From here we can use Fiona’s version of BytesCollection to retrieve the features. Here is the full function to read the WFS:

def read_wfs(url, params):
    with BytesCollection(requests.get(url,params=params).content) as f:
        df = gpd.GeoDataFrame.from_features(f, crs='EPSG:4326')
    return df

The parameters were provided by both using the Capabilities page provided by the dataset and by referring to the OGC documentation. Using those we can set the parameters as:

params = {
    'request':'GetFeature',
    'service':'WFS',
    'version':'1.1.0',
    'typeName':'polygons',
    'srsName': 'urn:ogc:def:crs:EPSG::4326'
}

This returns the desired polygons layer within the WFS.

Processing and cleaning

Once the data was pulled in to the notebook, there were some things that needed to be done before we can load the records into the GeoKB. First, the Polygons found in the geometry column were incorrect in that the coordinates were in Y,X rather than the desired X,Y format. Looking into resources to fix this didn’t help all that much as there wasn’t a direct way to reverse the coordinates that worked properly (e.g. shapely’s reverse() function found in the Polygon object returned an identical output), so after some thought this helper function was created:

def reverse_coords(geom: Polygon) -> Polygon:
    coords = geom.exterior.coords.xy
    reverse = tuple(zip(coords[1], coords[0]))
    return Polygon(reverse)

Computationally I would say this is not efficient at all as it is creating a whole new Polygon object and replacing the old, but since there are < 1000 entries in the dataset, this can count as “good enough”. From here we call this function in a list comprehension using

[reverse_coords(x) for x in mining_districts['geometry']]

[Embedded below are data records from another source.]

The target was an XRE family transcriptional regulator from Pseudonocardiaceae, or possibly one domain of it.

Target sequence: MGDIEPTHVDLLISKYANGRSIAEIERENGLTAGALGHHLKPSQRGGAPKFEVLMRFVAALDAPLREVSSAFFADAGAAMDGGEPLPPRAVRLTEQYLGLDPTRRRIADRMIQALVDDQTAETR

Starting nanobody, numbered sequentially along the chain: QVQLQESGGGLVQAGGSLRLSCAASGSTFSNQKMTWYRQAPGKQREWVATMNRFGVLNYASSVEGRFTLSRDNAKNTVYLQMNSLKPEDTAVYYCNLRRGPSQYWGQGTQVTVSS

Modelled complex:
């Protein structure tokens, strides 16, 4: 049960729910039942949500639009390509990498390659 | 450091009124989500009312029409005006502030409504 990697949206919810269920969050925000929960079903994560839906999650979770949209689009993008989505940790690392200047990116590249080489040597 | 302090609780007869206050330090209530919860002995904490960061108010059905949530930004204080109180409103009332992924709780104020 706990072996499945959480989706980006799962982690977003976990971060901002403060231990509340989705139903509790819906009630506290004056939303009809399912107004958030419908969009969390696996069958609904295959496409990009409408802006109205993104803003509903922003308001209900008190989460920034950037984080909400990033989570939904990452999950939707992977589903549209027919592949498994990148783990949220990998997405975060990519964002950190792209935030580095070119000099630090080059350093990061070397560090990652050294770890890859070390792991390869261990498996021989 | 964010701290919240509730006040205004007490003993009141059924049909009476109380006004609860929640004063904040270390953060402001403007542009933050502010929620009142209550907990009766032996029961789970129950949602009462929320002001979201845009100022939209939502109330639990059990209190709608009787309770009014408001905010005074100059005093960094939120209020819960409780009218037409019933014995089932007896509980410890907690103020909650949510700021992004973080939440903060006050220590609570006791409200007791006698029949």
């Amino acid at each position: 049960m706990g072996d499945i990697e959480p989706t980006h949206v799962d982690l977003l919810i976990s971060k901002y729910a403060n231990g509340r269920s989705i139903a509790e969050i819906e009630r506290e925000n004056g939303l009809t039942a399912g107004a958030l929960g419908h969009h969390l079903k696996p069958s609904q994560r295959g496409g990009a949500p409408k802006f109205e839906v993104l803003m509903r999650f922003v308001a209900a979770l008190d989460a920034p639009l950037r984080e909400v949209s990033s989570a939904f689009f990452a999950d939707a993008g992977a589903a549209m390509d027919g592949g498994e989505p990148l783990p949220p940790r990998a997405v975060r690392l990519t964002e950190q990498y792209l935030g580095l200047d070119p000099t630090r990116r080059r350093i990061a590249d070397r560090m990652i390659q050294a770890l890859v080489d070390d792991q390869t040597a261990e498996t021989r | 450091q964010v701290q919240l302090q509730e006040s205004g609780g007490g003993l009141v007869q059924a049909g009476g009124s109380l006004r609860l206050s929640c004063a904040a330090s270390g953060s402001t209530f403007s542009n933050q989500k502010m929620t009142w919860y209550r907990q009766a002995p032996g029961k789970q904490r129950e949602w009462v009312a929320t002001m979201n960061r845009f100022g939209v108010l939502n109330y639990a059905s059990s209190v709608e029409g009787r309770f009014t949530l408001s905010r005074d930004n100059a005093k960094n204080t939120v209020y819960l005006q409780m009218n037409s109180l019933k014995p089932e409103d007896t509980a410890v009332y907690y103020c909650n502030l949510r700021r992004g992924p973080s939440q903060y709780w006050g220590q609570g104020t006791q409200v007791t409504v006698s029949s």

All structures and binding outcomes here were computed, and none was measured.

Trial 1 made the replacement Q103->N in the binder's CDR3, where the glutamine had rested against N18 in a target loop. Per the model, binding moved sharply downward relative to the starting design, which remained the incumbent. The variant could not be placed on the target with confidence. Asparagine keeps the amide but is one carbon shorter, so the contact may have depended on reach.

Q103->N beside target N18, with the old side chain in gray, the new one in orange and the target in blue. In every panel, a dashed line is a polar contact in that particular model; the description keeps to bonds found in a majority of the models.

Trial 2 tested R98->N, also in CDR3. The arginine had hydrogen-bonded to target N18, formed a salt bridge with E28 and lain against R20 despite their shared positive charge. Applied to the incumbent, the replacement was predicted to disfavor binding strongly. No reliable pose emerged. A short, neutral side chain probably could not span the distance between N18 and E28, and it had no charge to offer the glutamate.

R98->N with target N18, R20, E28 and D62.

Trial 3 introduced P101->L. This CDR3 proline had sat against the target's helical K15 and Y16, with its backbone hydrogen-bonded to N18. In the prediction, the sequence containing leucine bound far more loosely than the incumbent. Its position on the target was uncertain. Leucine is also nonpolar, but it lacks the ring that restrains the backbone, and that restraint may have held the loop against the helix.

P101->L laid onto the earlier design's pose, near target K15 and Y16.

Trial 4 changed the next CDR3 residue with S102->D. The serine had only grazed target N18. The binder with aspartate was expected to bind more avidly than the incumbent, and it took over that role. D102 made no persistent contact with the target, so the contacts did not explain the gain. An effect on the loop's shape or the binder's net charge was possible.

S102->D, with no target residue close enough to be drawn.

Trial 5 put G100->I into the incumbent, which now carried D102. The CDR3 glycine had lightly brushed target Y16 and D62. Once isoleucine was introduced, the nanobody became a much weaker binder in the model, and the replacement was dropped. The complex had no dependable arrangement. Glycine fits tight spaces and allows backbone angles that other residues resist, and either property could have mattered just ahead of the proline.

and assinging it back to the geometry column to fix the issue.

Another issue found was that there are duplicate entries within the dataset. Using pandas, we can fix this quite easily (given that mining_districts is the Dataframe we’re working with)

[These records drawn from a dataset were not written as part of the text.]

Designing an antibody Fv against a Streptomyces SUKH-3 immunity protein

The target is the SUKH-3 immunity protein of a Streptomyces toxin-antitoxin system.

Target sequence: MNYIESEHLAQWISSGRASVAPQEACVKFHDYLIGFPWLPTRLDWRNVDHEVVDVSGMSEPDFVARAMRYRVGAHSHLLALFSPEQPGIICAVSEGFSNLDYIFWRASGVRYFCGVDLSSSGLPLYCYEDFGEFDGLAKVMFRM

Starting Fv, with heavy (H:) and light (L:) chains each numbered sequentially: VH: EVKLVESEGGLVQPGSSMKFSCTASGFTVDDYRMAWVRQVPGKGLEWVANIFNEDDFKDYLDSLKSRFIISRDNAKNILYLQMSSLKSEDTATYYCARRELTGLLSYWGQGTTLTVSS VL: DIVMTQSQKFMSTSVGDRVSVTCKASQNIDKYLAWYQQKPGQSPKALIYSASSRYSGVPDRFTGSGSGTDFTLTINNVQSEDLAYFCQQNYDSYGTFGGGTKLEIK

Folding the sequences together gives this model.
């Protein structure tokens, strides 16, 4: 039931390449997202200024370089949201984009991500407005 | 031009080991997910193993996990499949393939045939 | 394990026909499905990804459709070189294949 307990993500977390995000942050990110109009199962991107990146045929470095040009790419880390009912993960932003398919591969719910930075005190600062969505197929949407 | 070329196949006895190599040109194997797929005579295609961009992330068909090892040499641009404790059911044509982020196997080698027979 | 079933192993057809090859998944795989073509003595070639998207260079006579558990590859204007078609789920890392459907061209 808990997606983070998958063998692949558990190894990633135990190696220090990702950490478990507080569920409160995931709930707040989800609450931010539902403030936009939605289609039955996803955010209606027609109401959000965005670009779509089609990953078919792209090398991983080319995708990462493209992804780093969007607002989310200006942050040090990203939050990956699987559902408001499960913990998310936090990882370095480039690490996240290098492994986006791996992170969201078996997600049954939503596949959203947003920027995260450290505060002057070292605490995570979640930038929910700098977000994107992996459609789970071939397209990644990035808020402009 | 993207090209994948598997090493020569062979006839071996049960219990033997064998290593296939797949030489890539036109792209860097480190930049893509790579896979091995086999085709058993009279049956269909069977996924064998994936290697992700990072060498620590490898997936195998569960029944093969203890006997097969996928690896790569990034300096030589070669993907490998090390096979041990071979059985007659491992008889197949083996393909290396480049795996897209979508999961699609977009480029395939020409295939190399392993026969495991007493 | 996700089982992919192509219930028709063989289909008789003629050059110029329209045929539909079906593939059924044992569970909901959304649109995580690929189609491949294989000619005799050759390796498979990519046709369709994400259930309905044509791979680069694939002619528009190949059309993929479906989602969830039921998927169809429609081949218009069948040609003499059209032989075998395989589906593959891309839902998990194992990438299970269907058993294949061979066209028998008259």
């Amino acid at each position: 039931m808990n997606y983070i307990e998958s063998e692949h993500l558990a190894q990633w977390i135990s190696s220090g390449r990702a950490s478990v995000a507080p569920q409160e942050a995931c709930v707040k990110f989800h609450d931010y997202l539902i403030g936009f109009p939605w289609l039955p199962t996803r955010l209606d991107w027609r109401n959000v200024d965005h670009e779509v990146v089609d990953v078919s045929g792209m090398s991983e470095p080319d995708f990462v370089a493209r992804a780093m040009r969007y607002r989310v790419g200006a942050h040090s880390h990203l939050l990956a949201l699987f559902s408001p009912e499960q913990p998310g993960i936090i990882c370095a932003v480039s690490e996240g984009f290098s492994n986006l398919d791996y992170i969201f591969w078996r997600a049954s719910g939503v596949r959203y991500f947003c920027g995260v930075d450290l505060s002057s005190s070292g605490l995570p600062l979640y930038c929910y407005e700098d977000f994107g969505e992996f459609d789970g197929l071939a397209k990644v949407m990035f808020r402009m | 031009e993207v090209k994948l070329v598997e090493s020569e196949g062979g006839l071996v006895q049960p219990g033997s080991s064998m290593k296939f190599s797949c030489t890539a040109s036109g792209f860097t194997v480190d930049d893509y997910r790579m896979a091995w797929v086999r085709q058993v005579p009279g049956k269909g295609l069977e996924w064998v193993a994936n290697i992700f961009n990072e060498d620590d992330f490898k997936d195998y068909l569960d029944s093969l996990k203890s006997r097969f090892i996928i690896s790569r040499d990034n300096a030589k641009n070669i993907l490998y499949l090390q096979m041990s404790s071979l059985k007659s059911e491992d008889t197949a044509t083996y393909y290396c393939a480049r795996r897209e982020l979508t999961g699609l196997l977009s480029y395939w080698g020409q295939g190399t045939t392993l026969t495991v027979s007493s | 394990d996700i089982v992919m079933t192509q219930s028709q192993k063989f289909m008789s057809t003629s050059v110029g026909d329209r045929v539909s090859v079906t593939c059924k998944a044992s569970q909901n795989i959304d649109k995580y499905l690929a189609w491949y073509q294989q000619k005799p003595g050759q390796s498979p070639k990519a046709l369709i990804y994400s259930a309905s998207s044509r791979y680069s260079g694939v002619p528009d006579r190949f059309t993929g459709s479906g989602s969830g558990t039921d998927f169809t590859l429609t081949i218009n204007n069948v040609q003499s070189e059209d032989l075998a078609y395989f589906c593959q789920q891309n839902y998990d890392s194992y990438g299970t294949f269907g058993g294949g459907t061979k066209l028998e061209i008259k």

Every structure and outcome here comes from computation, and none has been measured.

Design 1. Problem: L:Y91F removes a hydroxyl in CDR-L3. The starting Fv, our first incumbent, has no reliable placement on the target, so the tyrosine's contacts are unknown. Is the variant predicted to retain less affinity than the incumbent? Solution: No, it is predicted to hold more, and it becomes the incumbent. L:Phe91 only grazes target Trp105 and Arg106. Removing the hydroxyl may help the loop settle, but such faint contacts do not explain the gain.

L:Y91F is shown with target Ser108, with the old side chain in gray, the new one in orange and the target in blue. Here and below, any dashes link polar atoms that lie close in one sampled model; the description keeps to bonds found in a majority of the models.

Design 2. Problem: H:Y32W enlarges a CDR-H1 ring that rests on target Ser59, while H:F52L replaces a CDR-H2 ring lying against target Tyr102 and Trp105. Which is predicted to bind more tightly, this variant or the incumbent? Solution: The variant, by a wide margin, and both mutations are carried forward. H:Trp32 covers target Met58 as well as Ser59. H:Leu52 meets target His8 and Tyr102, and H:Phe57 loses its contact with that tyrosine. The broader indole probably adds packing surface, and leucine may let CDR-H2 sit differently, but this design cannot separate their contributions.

mining_districts = mining_districts.drop_duplicates(subset=['site_id'])

Another claim that would be of interest would be the centroid coordinate of the polygon geometry. After some testing of various methods found within the Shapely library, the WKT centroid function produces a more accurate result. Therefore, we get the centroid using the following:

from shapely import wkt
mining_districts['centroid'] = [wkt.loads(str(x)).centroid for x in mining_districts['geometry']]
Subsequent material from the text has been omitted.